La irrelevancia pública que ha tenido la muerte reciente del actor cubano Jackie de la Nuez es una muestra de menosprecio insólito. Un hombre que pasó más de la mitad de su vida en estudios de radio y televisión y algún que otro set de cine, se fue a la posteridad envuelto en un silencio cruel.

 Entre lo poquísimo que se escribió sobre la muerte de Jackie, Radio Progreso desempeñó su papel con algunas menciones, entre ellas una remembranza del periodista Jesús Dueñas. El colega Argelio Santiesteban, amigo personal y admirador de su humildad, cumplió con su deber de periodista en una crónica que publicó en una página digital.

 Por los mismos días de principios de enero falleció otro de la Nuez, el popular caricaturista René, pero su deceso fue mejor reflejado en televisión. Y el lunes 19 del mismo mes, dieron, también en televisión, la noticia de la muerte del notable actor Raúl Pomares, quien recibió una cobertura periodística al menos aceptable. Ni la suya ni la de René de la Nuez fueron coberturas profesionales, abarcadoras, como las que deben generar los decesos de artistas de gran talla,  pero al menos tuvieron menciones en la pantalla familiar. 

 Suerte similar corrió la actriz Aida Isalbe, fallecida también en enero, quien apenas recibió atención de los medios de comunicación. Un silencio que desalienta.    

 En tal apatía hacia la muerte sus propios artistas ¿qué influirá: el alejamiento por enfermedad desde hace años, como en el caso de Jackie, su distancia de la radio y la televisión, de donde tuvo que alejarse hace varios años debido a su salud quebrada? Si es así, habrá que admitir con dolor que la presencia en el candelero es proporcional a la importancia de los personajes.   

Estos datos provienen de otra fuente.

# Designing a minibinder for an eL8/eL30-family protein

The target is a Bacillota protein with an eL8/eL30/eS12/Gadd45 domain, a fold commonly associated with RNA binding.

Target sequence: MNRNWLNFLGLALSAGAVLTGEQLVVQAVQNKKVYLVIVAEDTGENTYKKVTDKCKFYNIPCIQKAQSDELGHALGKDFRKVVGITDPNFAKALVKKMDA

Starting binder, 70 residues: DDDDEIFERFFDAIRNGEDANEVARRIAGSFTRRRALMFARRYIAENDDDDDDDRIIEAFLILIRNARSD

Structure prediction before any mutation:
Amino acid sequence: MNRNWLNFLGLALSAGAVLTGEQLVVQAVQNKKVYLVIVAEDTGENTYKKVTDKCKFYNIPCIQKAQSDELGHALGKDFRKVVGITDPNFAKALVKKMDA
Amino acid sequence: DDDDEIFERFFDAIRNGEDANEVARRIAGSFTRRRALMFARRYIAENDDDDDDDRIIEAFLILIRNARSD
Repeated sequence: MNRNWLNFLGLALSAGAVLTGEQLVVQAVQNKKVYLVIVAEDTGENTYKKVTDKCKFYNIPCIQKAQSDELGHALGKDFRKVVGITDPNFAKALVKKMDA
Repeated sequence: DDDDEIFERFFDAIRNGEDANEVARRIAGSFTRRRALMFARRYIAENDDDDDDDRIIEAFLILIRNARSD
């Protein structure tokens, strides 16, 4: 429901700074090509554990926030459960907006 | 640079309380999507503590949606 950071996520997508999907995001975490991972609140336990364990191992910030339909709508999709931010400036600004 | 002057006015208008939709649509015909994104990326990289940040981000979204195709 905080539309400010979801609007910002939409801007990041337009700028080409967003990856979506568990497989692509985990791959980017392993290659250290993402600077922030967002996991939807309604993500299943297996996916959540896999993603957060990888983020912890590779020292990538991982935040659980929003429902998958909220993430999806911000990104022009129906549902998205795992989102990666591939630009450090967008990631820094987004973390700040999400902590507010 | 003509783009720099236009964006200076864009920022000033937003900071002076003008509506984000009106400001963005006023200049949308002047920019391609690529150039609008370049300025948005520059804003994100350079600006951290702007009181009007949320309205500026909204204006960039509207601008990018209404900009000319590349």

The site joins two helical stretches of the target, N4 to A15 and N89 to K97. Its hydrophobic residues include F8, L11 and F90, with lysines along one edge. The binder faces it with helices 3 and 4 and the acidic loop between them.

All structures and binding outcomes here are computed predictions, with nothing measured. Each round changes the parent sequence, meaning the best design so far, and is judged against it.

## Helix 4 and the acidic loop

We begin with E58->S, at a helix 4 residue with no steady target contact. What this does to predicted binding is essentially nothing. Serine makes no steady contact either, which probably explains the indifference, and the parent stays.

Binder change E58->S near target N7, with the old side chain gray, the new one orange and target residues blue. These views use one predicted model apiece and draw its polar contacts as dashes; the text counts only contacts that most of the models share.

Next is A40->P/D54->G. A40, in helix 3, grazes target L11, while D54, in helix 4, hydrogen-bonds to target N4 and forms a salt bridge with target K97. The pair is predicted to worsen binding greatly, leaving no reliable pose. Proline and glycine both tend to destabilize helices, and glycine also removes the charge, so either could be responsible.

 Cuando Jackie de la Nuez vivía, los amigos y colegas lo reverenciaban con abundancia, tal vez por su capacidad para empastar con los demás. En el patio de la UNEAC era como el mayor de la tribu al que todos pasaban a saludar, y si había espacio, se sentaban con él.

 Pero una de las mejores cualidades de Jackie de la Nuez fue su lealtad de tropa. Fungía como líder en el grupo de amigos y colegas en el que pasaba sus tardes, y a su alrededor se respiraba armonía y paz. Generoso y compartidor, era incapaz de tratar mal a alguien.

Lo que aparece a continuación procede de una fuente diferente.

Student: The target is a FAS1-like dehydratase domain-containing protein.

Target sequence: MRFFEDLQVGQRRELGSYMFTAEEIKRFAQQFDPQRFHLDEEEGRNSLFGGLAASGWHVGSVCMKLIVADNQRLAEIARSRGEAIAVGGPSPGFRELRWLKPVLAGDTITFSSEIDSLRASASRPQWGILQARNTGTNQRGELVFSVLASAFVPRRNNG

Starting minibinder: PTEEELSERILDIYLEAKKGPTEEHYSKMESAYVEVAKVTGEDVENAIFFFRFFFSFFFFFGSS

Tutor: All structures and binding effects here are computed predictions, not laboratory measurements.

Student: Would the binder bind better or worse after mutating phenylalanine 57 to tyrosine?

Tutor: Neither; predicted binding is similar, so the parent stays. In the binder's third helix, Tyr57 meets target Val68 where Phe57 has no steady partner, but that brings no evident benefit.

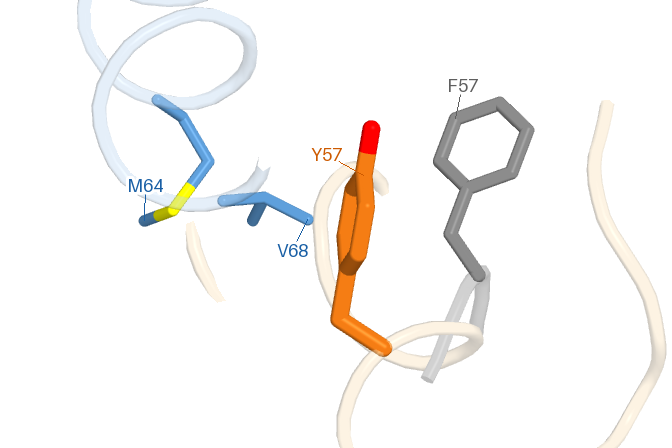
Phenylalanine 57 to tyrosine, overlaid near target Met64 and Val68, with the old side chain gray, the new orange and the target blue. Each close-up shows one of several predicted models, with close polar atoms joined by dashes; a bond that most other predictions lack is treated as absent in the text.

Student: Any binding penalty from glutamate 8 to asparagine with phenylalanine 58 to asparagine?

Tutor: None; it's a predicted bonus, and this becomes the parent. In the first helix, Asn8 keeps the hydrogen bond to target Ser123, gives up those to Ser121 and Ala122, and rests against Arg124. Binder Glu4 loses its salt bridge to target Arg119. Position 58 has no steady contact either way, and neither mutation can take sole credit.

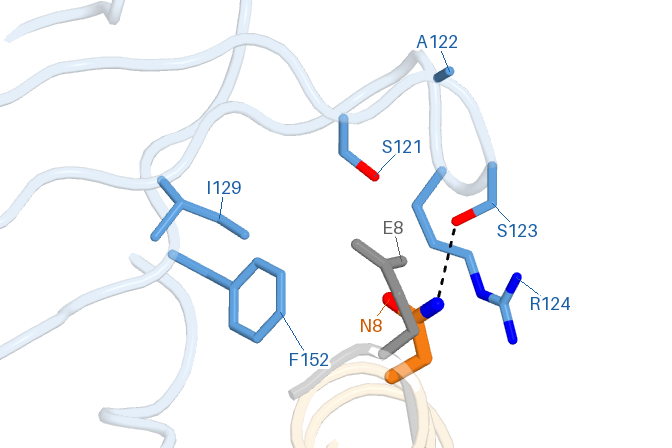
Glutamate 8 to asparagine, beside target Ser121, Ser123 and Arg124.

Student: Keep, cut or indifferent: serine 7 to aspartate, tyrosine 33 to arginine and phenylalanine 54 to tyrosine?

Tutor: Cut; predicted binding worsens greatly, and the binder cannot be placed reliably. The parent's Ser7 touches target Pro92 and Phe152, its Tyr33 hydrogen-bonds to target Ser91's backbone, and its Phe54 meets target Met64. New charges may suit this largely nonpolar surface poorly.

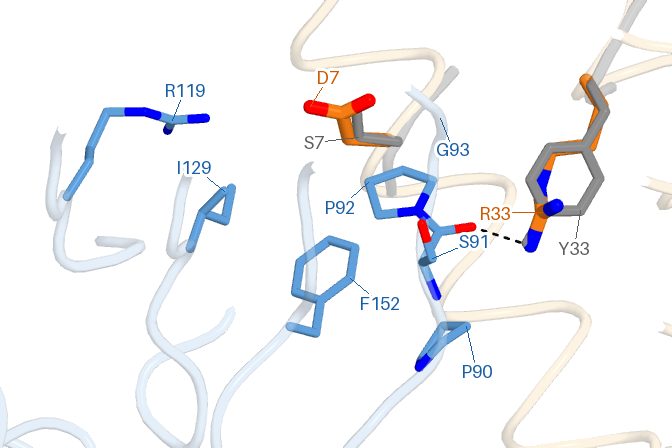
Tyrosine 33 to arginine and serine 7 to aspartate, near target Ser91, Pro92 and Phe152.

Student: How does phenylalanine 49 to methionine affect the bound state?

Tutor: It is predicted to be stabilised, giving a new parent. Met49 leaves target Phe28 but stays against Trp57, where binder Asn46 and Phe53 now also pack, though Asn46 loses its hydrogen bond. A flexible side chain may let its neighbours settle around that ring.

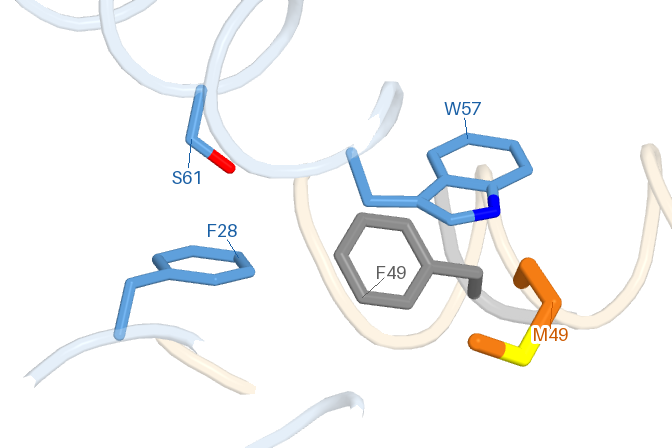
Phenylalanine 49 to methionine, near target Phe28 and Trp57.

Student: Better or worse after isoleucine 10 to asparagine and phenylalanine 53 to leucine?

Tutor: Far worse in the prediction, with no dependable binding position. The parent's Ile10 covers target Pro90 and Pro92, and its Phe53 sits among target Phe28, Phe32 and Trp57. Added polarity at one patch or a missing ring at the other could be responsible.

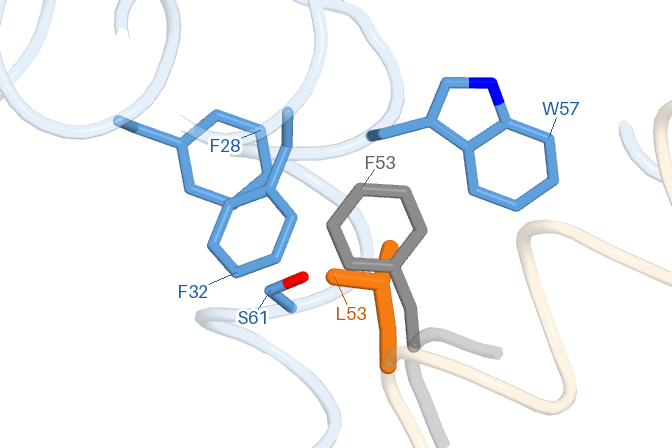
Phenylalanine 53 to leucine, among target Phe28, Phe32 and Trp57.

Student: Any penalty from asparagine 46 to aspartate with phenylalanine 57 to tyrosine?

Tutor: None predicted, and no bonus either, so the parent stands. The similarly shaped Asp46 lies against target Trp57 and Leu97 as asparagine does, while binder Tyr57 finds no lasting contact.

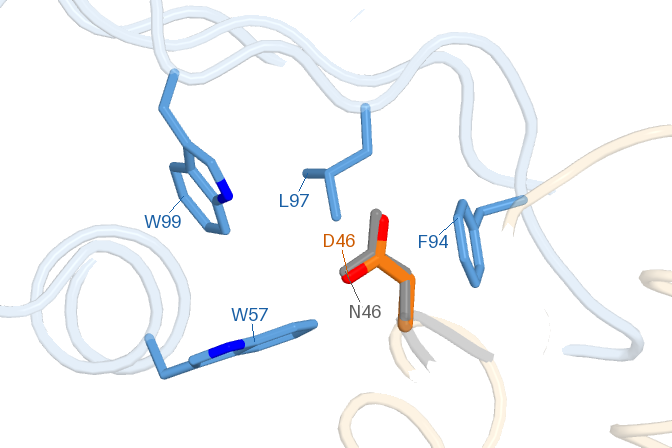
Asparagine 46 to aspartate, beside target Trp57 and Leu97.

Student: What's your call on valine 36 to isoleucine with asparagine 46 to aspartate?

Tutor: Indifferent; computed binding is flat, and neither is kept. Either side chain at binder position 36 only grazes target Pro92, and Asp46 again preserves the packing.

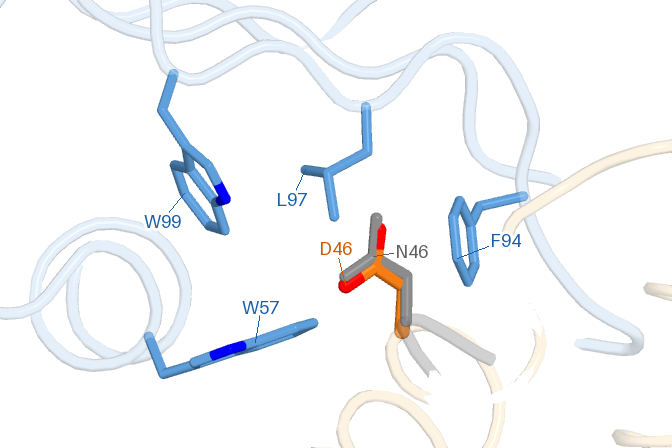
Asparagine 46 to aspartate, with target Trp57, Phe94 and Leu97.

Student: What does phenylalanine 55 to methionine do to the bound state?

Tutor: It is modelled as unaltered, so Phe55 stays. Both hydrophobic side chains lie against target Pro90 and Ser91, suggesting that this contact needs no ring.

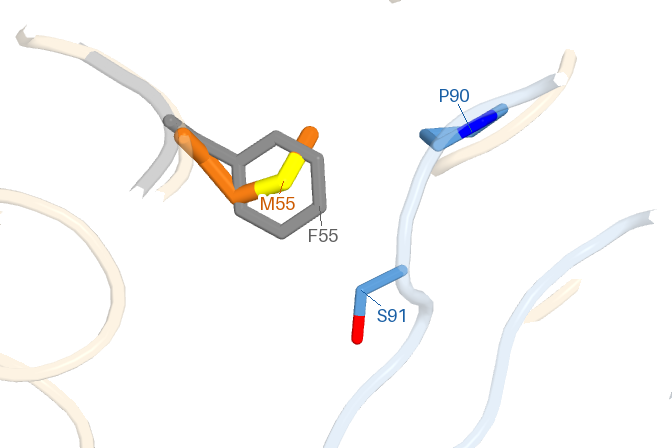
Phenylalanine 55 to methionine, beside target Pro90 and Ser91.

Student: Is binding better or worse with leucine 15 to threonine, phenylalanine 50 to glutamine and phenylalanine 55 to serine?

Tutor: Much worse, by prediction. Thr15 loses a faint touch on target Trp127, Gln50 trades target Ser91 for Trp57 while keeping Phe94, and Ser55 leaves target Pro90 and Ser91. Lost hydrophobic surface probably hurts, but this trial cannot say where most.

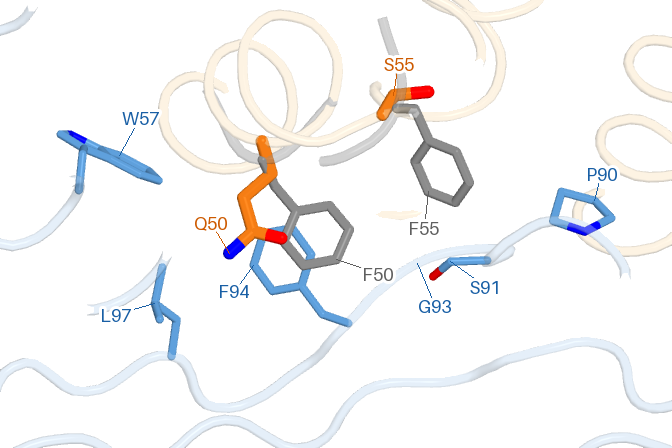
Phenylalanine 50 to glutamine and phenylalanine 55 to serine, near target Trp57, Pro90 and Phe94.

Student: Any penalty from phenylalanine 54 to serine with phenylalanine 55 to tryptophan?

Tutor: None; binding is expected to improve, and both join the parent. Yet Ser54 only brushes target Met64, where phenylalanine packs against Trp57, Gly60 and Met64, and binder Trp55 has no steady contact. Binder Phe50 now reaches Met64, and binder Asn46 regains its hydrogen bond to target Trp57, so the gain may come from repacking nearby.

 La noticia  de su muerte me llegó como un mazazo porque no fui a verlo en su cama de anciano enfermo y convaleciente, a pesar de la amistad que compartimos durante veinte años. Y perdí la cuenta de los meses que pasaron desde la última vez que lo llamé por teléfono. Es esa inercia que nos va conduciendo y nos hace postergar lo más importante.

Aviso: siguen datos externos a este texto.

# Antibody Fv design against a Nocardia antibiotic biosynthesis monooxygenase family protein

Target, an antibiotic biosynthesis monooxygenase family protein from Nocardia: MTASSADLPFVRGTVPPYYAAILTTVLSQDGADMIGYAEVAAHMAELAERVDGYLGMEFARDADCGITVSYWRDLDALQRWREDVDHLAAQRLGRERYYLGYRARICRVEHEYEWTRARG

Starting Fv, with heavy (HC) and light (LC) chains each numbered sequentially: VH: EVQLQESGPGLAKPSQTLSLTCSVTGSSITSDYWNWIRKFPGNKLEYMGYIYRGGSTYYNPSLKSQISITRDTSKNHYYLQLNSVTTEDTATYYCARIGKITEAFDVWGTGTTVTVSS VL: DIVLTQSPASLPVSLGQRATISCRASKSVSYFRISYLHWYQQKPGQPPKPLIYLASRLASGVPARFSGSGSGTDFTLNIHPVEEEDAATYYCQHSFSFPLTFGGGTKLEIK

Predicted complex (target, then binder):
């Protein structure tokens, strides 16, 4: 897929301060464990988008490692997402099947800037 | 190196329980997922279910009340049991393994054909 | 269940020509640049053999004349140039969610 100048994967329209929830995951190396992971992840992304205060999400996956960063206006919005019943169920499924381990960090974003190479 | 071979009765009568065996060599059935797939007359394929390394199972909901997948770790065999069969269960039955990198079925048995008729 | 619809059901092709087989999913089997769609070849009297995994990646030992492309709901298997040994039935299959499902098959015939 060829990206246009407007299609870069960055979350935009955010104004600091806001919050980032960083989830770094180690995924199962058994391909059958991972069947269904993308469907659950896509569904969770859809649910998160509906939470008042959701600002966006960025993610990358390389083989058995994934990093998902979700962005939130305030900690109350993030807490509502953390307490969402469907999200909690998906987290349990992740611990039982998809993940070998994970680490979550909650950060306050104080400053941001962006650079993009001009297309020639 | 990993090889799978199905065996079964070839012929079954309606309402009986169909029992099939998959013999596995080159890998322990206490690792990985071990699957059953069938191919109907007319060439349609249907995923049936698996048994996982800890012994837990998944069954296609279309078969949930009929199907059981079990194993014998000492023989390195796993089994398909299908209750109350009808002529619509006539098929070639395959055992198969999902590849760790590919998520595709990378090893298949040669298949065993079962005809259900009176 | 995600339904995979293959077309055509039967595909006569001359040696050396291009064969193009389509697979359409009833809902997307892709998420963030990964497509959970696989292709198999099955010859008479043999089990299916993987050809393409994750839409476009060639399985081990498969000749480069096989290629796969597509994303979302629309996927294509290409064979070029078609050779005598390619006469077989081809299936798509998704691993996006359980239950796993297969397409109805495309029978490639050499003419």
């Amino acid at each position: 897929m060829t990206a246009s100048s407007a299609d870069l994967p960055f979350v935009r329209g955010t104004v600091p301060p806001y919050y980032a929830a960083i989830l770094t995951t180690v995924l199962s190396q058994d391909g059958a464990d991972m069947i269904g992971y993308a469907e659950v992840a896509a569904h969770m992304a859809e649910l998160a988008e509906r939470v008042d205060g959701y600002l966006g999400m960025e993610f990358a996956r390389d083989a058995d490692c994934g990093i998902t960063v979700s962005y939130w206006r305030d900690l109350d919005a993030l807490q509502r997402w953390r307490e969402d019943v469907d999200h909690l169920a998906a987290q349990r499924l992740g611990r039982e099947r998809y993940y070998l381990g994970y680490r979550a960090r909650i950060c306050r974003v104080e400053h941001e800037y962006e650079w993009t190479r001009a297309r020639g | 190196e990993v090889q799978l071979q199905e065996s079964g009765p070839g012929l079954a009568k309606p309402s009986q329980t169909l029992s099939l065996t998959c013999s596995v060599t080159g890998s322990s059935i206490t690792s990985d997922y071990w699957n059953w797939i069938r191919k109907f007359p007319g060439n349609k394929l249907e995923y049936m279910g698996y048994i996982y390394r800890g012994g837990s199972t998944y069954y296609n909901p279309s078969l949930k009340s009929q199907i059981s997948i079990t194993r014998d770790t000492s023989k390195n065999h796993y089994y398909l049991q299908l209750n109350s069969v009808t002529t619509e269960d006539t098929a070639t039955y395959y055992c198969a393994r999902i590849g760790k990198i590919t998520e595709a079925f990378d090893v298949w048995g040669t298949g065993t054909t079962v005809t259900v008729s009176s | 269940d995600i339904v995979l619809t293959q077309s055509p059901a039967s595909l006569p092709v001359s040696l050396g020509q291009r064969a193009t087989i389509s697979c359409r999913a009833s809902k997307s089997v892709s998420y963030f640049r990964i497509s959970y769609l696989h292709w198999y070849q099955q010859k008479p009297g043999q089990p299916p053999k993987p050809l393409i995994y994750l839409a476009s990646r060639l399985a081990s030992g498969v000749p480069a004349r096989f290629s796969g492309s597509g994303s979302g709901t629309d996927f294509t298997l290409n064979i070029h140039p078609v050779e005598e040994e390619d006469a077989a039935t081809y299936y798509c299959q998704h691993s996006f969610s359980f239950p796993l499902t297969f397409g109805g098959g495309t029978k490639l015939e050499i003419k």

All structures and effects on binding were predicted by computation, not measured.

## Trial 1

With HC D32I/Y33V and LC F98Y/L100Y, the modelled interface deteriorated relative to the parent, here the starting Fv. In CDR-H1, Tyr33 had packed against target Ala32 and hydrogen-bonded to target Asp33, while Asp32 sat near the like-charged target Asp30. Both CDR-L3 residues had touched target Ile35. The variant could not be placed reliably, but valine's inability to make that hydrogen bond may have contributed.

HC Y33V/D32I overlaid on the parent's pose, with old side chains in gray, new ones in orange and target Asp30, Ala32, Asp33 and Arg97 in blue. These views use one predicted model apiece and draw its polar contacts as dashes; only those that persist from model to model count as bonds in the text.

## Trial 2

 Presionado por los apremios diarios, que tan bien actúan para que uno vaya dejando ir lo espiritual, permití que Jackie de la Nuez muriera sin volver a reír juntos, y a pasear por la política internacional y el ambiente nacional. Las tertulias que hacíamos en la sala del té de la Casa de la Prensa y en el Hurón Azul de la UNEAC cuando terminábamos nuestras respectivas labores y carenábamos allí, en los que entonces —finales de los 90 y hasta mediados de los 2000— eran las últimas expresiones de la bohemia habanera. Ya, ni esas.